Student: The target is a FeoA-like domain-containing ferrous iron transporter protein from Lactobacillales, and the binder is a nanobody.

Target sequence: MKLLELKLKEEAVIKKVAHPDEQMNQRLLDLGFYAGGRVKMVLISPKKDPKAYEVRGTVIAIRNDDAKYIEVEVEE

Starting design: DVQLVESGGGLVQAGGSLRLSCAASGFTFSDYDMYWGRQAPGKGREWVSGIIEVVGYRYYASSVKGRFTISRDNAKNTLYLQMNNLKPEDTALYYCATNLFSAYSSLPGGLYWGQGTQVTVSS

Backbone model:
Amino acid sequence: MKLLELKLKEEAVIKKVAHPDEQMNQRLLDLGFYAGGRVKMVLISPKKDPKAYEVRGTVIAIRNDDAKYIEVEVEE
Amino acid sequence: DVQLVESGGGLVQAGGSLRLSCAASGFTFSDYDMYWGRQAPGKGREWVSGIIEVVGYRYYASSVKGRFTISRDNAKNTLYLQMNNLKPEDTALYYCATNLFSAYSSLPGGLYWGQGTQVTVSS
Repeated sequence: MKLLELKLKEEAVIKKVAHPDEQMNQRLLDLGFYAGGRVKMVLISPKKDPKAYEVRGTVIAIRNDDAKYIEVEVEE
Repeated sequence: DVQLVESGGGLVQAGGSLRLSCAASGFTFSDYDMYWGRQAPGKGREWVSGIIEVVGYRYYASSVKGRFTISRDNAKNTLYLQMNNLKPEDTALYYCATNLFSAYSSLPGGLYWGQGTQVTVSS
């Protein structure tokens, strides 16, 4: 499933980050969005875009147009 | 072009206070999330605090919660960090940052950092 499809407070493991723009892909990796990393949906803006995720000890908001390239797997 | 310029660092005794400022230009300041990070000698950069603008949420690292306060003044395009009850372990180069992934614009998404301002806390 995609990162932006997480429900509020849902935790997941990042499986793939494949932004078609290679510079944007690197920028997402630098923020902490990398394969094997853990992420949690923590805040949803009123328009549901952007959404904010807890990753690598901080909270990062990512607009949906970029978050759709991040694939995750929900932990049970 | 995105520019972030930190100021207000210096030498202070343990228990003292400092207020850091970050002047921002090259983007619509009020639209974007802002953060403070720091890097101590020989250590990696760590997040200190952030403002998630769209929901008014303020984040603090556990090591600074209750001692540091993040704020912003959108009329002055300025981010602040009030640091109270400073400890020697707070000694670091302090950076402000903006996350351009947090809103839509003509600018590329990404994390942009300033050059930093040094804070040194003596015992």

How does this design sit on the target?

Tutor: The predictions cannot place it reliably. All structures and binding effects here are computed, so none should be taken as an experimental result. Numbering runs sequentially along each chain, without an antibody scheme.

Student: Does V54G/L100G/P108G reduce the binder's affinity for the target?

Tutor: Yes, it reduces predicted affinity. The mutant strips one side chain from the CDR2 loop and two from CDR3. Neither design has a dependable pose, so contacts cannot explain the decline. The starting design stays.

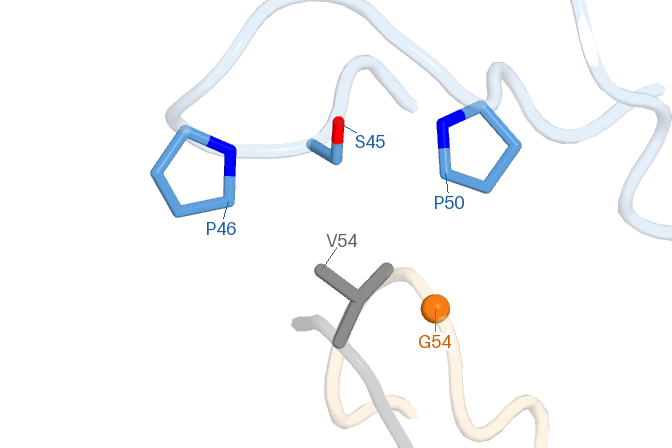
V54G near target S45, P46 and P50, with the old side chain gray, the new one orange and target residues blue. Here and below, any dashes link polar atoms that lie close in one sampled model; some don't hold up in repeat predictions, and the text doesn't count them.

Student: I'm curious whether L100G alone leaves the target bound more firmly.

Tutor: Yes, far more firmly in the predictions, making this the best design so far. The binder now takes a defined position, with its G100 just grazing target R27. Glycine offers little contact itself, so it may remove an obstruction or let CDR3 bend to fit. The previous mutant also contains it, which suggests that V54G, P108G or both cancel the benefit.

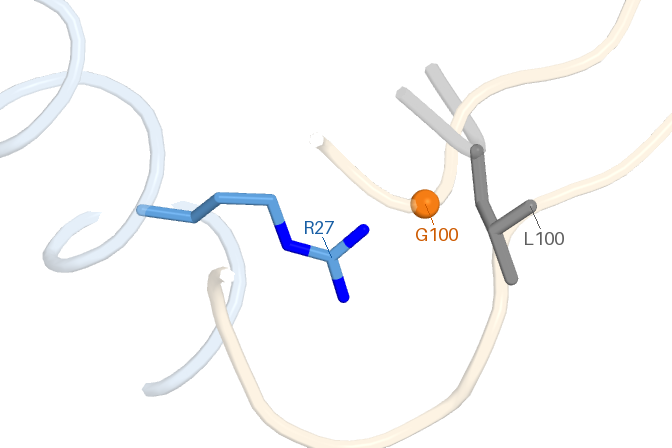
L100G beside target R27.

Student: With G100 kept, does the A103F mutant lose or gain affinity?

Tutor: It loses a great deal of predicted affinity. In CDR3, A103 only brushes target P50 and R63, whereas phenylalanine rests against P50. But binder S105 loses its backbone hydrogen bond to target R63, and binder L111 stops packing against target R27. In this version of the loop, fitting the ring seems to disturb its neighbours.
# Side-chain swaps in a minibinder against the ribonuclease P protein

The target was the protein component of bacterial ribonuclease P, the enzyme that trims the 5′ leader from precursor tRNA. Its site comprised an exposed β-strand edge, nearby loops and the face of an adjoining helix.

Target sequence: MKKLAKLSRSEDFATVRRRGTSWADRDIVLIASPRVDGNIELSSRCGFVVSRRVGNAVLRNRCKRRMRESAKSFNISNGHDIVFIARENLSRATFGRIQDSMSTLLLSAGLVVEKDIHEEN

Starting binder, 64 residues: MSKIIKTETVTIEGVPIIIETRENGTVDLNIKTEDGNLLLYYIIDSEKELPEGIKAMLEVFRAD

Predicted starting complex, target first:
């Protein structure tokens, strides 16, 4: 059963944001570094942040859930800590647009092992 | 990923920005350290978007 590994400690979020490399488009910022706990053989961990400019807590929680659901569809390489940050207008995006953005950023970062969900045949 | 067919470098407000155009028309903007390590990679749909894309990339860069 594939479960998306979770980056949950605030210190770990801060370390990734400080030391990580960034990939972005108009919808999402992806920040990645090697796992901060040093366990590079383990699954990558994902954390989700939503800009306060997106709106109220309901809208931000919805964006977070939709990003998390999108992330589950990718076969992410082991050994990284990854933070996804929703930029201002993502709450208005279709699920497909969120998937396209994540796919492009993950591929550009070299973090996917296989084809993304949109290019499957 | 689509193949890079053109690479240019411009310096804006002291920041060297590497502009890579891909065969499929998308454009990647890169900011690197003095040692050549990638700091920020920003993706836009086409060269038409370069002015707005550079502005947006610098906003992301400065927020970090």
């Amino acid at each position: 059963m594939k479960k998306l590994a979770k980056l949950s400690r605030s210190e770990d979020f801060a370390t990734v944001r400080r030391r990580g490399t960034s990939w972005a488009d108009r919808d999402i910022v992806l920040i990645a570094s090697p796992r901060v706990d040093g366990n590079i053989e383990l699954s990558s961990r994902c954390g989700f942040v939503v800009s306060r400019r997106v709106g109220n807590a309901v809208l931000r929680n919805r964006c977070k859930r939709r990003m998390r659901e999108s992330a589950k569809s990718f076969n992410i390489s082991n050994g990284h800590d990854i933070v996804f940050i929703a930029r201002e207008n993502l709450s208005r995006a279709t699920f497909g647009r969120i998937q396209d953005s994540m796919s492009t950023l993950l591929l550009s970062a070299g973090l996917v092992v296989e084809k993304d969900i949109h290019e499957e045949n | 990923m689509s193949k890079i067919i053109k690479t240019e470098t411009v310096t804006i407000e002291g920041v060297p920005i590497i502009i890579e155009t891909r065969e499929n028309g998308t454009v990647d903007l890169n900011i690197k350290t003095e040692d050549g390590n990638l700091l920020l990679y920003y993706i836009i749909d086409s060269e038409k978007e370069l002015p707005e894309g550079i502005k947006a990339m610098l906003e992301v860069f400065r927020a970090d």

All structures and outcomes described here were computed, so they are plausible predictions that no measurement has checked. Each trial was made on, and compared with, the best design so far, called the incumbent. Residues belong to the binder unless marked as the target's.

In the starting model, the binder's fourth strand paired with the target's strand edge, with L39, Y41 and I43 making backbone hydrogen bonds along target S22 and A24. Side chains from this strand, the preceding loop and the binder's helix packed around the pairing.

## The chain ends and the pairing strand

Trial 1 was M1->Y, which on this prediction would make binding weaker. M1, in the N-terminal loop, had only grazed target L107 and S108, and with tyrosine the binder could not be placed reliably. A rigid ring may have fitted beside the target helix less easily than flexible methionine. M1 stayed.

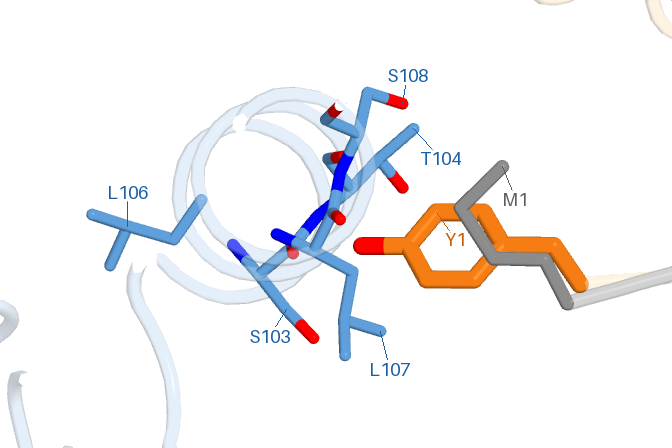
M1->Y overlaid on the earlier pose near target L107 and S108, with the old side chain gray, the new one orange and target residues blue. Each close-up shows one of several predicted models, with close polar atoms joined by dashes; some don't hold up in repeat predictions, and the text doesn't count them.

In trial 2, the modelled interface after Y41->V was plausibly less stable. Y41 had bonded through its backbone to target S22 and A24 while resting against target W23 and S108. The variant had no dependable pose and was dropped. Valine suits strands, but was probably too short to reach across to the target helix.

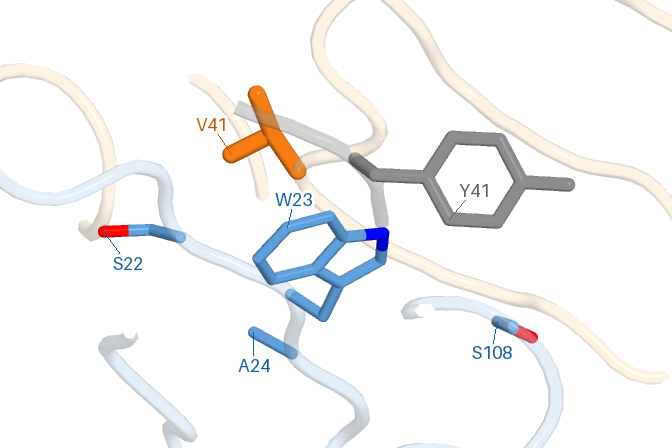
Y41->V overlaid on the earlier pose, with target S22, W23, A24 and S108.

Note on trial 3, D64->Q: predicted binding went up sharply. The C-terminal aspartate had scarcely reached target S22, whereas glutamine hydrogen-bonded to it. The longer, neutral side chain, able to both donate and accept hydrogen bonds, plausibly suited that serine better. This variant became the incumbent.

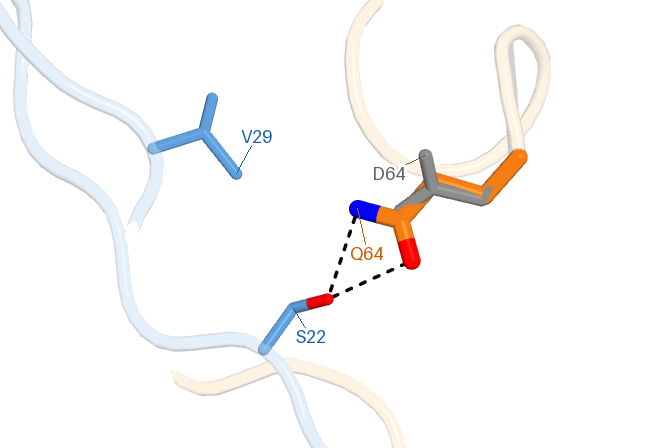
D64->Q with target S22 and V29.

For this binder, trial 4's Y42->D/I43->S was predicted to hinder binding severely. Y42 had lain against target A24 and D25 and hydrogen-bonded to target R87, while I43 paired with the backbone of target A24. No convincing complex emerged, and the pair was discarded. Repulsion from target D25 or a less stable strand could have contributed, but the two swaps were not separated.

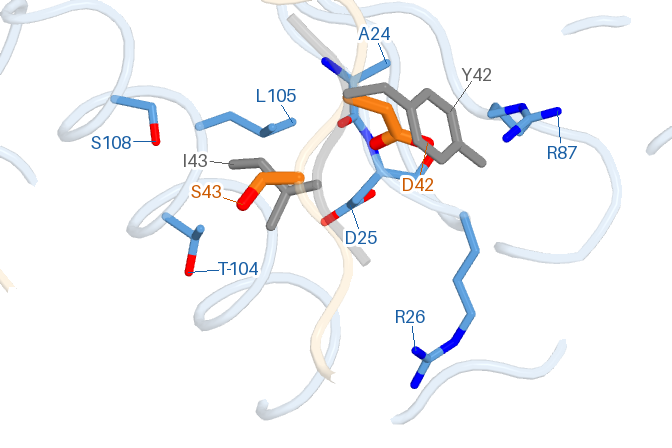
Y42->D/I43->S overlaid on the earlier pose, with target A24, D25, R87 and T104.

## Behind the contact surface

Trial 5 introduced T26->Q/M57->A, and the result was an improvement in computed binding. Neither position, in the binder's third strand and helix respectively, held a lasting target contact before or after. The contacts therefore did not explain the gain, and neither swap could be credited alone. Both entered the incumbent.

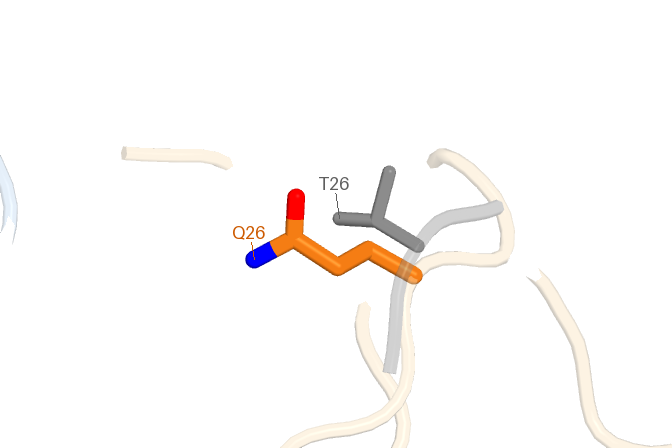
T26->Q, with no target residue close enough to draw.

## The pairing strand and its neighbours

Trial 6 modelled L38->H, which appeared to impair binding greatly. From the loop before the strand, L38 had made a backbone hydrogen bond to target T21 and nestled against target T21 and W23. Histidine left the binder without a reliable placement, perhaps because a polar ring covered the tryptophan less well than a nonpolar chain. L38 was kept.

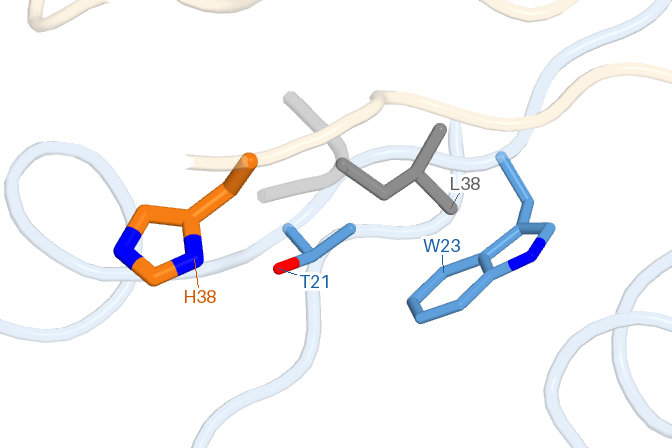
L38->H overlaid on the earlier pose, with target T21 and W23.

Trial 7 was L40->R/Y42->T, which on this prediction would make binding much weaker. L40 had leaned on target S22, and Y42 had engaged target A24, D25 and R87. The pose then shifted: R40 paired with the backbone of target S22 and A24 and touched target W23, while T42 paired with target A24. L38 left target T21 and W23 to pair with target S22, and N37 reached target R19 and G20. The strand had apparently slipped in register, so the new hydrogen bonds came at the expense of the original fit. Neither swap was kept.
__________________________________________________
Scan the material and collect every line that contains "whereas".

Tutor: It loses a great deal of predicted affinity. In CDR3, A103 only brushes target P50 and R63, whereas phenylalanine rests against P50. But binder S105 loses its backbone hydrogen bond to target R63, and binder L111 stops packing against target R27. In this version of the loop, fitting the ring seems to disturb its neighbours.
Note on trial 3, D64->Q: predicted binding went up sharply. The C-terminal aspartate had scarcely reached target S22, whereas glutamine hydrogen-bonded to it. The longer, neutral side chain, able to both donate and accept hydrogen bonds, plausibly suited that serine better. This variant became the incumbent.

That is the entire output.